Petitioner claims that the Court of Appeals gravely abused its discretion in making its own findings, notwithstanding the absence of evidence to support its conclusion. However, factual findings of administrative agencies are not infallible and will be set aside if they fail the test of arbitrariness, like in the present case, where the findings of the Court of Appeals differ from those of the Labor Arbiter and the NLRC. 13
Thus, the Court of Appeals did not commit grave abuse of discretion in declaring the dismissal to be illegal and reversing the Labor Arbiter and the NLRC. As we have held in Chuayuco Steel Manufacturing Corp. v. Buklod ng Manggagawa sa Chuayuco Steel Manufacturing Corp.: 14
Further, when the circumstances so warrant, the Court of Appeals can disregard the factual findings of the NLRC. While as a rule, factual findings of agencies exercising quasi-judicial functions such as the NLRC are accorded not only respect but even finality, and that judicial review of labor cases does not go so far as to evaluate the sufficiency of evidence on which the labor officials' findings rest; more so when both the labor arbiter and the NLRC share the same findings, such as in the present case, the Court cannot affirm the decision of the NLRC when its findings of fact on which the conclusion was based are not supported by substantial evidence. By substantial evidence, we mean the amount of relevant evidence which a reasonable mind might accept as adequate to justify the conclusion.

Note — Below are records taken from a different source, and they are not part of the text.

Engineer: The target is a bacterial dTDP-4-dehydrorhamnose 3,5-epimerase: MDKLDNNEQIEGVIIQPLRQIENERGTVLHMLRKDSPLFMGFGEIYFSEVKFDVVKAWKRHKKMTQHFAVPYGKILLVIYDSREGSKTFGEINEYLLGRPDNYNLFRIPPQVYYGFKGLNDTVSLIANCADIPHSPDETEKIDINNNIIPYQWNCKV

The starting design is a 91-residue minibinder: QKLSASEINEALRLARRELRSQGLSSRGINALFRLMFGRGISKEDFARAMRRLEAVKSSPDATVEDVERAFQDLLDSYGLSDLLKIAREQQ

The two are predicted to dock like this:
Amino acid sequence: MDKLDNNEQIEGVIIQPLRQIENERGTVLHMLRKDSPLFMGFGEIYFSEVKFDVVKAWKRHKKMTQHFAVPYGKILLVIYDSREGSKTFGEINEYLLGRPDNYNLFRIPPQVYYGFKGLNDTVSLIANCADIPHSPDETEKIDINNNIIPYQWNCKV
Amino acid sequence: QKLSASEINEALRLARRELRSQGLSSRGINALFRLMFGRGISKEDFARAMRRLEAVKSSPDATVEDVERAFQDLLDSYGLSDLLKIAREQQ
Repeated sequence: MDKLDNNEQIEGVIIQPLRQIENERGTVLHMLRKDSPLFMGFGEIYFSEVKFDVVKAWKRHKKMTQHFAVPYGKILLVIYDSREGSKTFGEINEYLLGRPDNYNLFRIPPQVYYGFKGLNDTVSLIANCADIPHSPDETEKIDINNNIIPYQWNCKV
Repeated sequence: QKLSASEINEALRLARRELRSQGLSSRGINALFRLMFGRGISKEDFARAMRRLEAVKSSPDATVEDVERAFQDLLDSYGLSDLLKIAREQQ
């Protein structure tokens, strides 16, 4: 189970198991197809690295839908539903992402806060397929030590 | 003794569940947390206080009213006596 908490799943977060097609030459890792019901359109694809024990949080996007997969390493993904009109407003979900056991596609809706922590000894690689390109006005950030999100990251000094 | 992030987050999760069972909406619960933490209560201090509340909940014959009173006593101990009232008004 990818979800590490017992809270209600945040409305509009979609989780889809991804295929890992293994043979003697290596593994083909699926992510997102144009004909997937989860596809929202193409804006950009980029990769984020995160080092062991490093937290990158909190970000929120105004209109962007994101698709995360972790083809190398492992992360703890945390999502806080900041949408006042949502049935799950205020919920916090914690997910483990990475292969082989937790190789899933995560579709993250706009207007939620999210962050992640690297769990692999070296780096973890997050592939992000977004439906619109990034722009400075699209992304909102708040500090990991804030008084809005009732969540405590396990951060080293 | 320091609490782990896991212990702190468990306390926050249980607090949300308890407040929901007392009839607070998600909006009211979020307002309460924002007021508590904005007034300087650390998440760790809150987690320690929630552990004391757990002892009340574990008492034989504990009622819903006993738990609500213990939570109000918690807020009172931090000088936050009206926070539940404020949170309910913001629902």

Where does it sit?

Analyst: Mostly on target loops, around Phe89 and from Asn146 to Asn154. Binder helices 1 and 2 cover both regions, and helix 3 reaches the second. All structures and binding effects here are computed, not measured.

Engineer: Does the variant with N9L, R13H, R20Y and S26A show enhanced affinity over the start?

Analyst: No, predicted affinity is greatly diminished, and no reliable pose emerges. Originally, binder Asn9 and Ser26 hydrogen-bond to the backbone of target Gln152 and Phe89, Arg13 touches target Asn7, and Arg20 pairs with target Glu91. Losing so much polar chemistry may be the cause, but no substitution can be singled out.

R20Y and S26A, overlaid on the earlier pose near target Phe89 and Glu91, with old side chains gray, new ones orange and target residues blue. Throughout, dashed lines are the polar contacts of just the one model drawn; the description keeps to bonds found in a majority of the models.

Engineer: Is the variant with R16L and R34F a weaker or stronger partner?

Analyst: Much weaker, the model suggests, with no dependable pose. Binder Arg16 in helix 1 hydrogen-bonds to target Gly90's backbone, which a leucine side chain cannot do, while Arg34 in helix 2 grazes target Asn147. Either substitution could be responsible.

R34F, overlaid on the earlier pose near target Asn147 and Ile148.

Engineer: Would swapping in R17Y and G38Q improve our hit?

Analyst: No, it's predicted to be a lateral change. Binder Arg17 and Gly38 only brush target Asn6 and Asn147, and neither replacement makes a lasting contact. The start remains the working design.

Doubts reasonably arising from conflicting evidence of the parties should be resolved in favor of labor, in consonance with the avowed policy of the State, under Article XIII, Section 3 of the 1987 Constitution, to give maximum aid and protection to labor. 15
WHEREFORE, premises considered, the instant Petition for Review on Certiorari is DENIED. The assailed Decision dated September 18, 2007 and the Resolution dated January 27, 2010 of the Court of Appeals in Cebu City in Special Civil Action CA-G.R. SP No. 01520 are AFFIRMED.
SO ORDERED."
Very truly yours,
(SGD.) EDGAR O. ARICHETADivision Clerk of Court
Footnotes
1. Rollo, pp. 101-110; penned by Associate Justice Pampio A. Abarintos with Associate Justices Priscilla Baltazar-Padilla and Stephen C. Cruz concurring.
2. Id. at 111-112.
3. Id. at 114.
4. Id. at 144-155.
5. Id. at 171-177.
6. Id. at 110.
7. Id. at 64-66.
8. Re.: Administrative Case for Dishonesty Against Elizabeth Ting and Angelita C. Esmerio, 502 Phil. 264, 277 (2005).
9. 588 Phil. 110, 119 (2008), citing Moreno, Philippine Law Dictionary (3rd edition).
10. Labor Code of the Philippines, Presidential Decree No. 442 (Amended & Renumbered), [July 21, 2015].
11. 713 Phil. 560, 567-568 (2013).
12. Garcia v. National Labor Relations Commission, 259 Phil. 1105, 1108-1109 (1989).
13. See Nissan Motors Phils., Inc. v. Angelo, 673 Phil. 150, 158 (2011).
14. 542 Phil. 618, 626-627 (2007).
15. C.F. Sharp Crew Management, Inc. v. Legal Heirs of Godofredo Repiso, G.R. No. 190534, February 10, 2016.